Method 1 - Using Hashmap

To solve this problem, we need to handle the abbreviation of words in a given dictionary and check if a given word’s abbreviation is unique based on certain conditions.

The abbreviation of a word is formed by:

  • The first letter.
  • The number of characters between the first and last letter.
  • The last letter.

For example, the abbreviation of "dog" is "d1g", and for "internationalization" it is "i18n". Words with exactly two letters are abbreviated to the word itself.

Approach

  1. Store Abbreviations:
    • Use a dictionary (or hashmap) to map abbreviations to the set of words that have that abbreviation.
  2. Initialization:
    • Create a ValidWordAbbr class that initializes the dictionary with the provided list of words.
  3. Check Uniqueness:
    • A method isUnique that checks for the uniqueness based on the following conditions:
      • If the abbreviation of the given word is not in the dictionary, return True.
      • If it is in the dictionary, check if the abbreviation maps to the exact same word or if there are no other words with that abbreviation.

Code

Java
public class ValidWordAbbr {
    private Map<String, Set<String>> abbrevDict;

    public ValidWordAbbr(String[] dictionary) {
        abbrevDict = new HashMap<>();
        for (String word : dictionary) {
            String abbrev = getAbbreviation(word);
            if (!abbrevDict.containsKey(abbrev)) {
                abbrevDict.put(abbrev, new HashSet<>());
            }
            abbrevDict.get(abbrev).add(word);
        }
    }

    public boolean isUnique(String word) {
        String abbrev = getAbbreviation(word);
        if (!abbrevDict.containsKey(abbrev)) {
            return true;
        }
        Set<String> words = abbrevDict.get(abbrev);
        return words.size() == 1 && words.contains(word);
    }

    private String getAbbreviation(String word) {
        if (word.length() <= 2) {
            return word;
        }
        return word.charAt(0) + Integer.toString(word.length() - 2) + word.charAt(word.length() - 1);
    }
}
Python
class ValidWordAbbr:
    def __init__(self, dictionary: List[str]) -> None:
        self.abbrev_dict = {}
        for word in dictionary:
            abbrev = self.get_abbreviation(word)
            if abbrev not in self.abbrev_dict:
                self.abbrev_dict[abbrev] = set()
            self.abbrev_dict[abbrev].add(word)

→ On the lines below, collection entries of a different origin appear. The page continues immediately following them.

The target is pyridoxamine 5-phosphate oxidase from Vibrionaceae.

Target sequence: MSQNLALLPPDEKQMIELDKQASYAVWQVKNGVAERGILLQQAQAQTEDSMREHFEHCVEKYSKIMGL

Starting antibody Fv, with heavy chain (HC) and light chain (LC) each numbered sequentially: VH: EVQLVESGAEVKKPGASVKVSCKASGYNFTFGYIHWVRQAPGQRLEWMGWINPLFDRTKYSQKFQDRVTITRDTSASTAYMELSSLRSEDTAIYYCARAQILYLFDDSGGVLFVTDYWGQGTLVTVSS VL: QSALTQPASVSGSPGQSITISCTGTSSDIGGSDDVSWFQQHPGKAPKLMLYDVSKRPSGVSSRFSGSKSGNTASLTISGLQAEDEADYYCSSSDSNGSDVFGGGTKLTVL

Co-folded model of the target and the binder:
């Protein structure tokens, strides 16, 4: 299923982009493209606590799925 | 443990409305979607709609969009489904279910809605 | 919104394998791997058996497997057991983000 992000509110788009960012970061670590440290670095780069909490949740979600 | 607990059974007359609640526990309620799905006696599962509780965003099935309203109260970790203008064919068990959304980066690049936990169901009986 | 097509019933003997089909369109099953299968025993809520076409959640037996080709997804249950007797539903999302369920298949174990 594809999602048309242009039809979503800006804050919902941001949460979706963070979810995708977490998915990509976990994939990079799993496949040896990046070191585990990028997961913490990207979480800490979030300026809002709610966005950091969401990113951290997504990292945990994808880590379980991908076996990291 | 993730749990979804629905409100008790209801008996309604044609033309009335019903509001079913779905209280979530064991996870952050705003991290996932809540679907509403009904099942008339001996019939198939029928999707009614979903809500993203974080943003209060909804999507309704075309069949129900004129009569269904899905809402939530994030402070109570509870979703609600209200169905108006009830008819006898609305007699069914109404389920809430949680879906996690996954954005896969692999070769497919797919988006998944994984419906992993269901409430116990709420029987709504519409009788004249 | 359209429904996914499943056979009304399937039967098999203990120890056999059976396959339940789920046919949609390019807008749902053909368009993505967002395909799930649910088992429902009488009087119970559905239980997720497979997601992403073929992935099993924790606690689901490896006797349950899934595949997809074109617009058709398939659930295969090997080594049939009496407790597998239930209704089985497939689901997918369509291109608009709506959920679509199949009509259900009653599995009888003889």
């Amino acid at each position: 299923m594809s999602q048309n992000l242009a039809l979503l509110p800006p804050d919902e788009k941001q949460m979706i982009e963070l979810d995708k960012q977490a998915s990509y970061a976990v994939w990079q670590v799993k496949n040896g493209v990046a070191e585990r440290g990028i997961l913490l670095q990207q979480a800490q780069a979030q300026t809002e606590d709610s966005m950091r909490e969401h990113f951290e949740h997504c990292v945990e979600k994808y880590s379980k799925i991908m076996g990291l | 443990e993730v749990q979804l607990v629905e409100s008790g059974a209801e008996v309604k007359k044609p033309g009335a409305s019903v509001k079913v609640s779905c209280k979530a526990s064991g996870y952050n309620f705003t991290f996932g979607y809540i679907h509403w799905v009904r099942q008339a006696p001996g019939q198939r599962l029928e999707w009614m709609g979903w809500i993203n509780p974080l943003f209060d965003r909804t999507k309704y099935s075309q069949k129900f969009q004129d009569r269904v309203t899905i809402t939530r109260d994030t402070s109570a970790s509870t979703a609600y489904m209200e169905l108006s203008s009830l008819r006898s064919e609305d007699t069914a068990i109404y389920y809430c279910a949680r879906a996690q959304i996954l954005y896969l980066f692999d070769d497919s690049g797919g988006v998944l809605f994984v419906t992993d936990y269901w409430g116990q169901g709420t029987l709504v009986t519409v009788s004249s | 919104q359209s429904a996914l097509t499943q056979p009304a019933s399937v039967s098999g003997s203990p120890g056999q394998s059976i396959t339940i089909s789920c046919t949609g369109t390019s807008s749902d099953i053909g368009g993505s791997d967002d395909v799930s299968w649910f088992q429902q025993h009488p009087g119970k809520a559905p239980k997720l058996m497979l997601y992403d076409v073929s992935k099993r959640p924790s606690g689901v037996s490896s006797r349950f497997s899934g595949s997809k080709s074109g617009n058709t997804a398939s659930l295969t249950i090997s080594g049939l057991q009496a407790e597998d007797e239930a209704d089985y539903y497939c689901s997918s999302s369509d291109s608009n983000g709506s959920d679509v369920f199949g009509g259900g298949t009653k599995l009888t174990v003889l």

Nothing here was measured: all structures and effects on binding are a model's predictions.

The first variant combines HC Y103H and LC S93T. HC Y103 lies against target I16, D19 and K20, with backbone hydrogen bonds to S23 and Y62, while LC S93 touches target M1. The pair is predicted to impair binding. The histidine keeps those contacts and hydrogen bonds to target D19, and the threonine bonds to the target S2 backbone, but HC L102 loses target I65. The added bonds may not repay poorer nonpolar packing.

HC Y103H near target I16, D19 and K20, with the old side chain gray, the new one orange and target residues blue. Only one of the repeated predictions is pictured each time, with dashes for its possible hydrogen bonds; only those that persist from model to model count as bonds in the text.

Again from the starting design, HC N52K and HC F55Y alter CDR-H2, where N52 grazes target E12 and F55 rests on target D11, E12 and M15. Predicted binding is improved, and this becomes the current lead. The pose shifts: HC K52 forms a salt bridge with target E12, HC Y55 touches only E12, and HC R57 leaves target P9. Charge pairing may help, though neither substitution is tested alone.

    def is_unique(self, word: str) -> bool:
        abbrev = self.get_abbreviation(word)
        if abbrev not in self.abbrev_dict:
            return True
        words = self.abbrev_dict[abbrev]
        return len(words) == 1 and word in words

    def get_abbreviation(self, word: str) -> str:
        if len(word) <= 2:
            return word
        return f"{word[0]}{len(word) - 2}{word[-1]}"

Complexity

  • ⏰ Time complexity: O(n) for initializing the dictionary with n words. O(1) for checking the uniqueness of a word.
  • 🧺 Space complexity: O(n) for storing the abbreviations.